In the 1980s, Mr. Tazartes played a key role developing Litton’s first production strapdown inertial navigation systems (INS) based on ring laser gyro (RLG) technology. He was instrumental in designing highly efficient algorithms for instrument and strapdown compensation for effects such as coning, sculling, size effect, and attitude integration. Additionally, he pioneered the use of high bandwidth computer control for RLGs, leading to significant improvement in dither performance and reduction of dither-induced errors. He helped extend the role of strapdown navigators to flight control and motion compensation applications by developing low latency, low noise data processing. With the advent of GPS in the mid-1980’s, he was an early advocate of integrating GPS into existing inertial systems using closed-loop tight coupling.

In the 1990s, Mr. Tazartes integrated the non-dithered zero-lock laser gyro into embedded GPS-inertial navigation systems. More than 10,000 of these systems have been installed in more than 40 different platform types, including commercial airliners. He contributed innovative control, compensation, calibration, and modeling techniques that achieved demanding performance requirements with a gyro half the size of its predecessor.

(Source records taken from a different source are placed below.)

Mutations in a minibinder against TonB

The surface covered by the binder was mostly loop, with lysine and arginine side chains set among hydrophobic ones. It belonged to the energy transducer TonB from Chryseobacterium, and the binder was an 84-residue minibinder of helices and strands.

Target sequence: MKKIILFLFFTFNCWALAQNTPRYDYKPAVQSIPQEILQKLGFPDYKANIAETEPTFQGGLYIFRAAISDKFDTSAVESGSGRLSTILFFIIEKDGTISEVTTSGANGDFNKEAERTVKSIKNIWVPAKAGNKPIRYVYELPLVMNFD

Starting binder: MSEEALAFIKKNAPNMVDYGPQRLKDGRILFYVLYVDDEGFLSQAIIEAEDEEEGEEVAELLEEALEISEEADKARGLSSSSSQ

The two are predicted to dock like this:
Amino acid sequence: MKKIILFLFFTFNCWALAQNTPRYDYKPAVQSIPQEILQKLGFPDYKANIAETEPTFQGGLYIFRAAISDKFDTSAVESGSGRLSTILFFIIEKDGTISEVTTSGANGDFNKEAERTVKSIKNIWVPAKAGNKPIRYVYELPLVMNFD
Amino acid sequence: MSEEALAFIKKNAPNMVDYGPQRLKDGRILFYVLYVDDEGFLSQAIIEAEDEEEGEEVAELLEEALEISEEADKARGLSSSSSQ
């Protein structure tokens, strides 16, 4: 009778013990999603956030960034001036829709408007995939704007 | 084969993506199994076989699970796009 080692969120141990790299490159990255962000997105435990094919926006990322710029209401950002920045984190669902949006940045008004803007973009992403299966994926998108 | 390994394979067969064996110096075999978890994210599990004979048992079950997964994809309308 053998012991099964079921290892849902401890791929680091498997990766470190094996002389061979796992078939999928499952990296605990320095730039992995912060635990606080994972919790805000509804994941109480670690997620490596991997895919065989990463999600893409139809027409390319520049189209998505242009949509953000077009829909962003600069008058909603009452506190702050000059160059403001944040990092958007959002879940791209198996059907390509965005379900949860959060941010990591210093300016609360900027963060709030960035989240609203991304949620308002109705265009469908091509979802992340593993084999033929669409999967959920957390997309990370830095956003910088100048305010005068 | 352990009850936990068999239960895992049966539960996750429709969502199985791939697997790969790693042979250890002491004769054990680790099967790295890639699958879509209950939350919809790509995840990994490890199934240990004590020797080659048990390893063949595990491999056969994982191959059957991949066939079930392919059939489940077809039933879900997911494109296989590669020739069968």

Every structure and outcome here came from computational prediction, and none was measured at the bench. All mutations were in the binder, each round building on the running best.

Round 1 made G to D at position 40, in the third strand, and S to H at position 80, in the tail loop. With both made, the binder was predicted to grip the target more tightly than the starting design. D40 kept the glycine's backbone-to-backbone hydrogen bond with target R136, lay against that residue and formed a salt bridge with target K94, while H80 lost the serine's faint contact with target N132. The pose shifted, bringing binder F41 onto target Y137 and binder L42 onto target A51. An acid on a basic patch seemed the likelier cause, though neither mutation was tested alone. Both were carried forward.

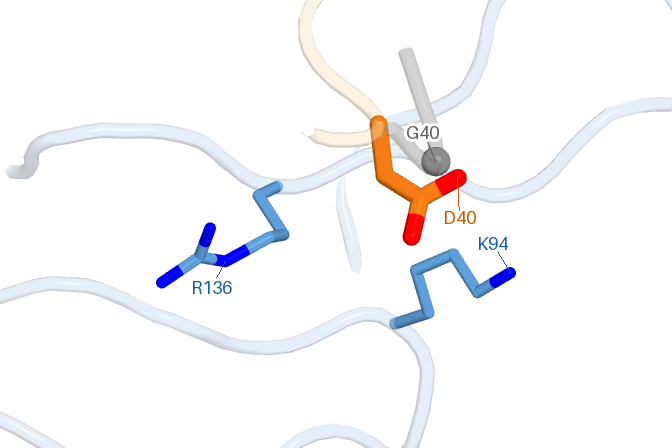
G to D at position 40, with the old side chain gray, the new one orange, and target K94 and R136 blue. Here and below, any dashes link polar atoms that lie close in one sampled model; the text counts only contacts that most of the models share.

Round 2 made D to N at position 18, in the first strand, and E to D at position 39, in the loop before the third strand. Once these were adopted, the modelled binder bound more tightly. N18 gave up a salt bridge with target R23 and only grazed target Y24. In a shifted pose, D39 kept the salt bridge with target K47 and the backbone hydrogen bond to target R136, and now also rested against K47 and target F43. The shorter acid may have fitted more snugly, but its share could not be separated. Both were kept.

Mr. Tazartes then pioneered high bandwidth modulation and control of fiber optic gyros (FOG). His novel techniques permit FOGs to achieve accuracy and reliability performance figures that were previously unobtainable. In parallel, he participated in the development of novel Kalman filtering techniques involving inertial, GPS, transfer alignment, and others.

Daniel A. Tazartes is a Northrop Grumman Fellow with the company’s Mission Systems sector. He holds 67 US patents. He is a recipient of the ION’s Weems Award (2002) and the IEEE’s Aerospace and Electronics Systems Pioneer Award (2010). He holds a BS in Physics from UCLA and an MSEE from the California Institute of Technology.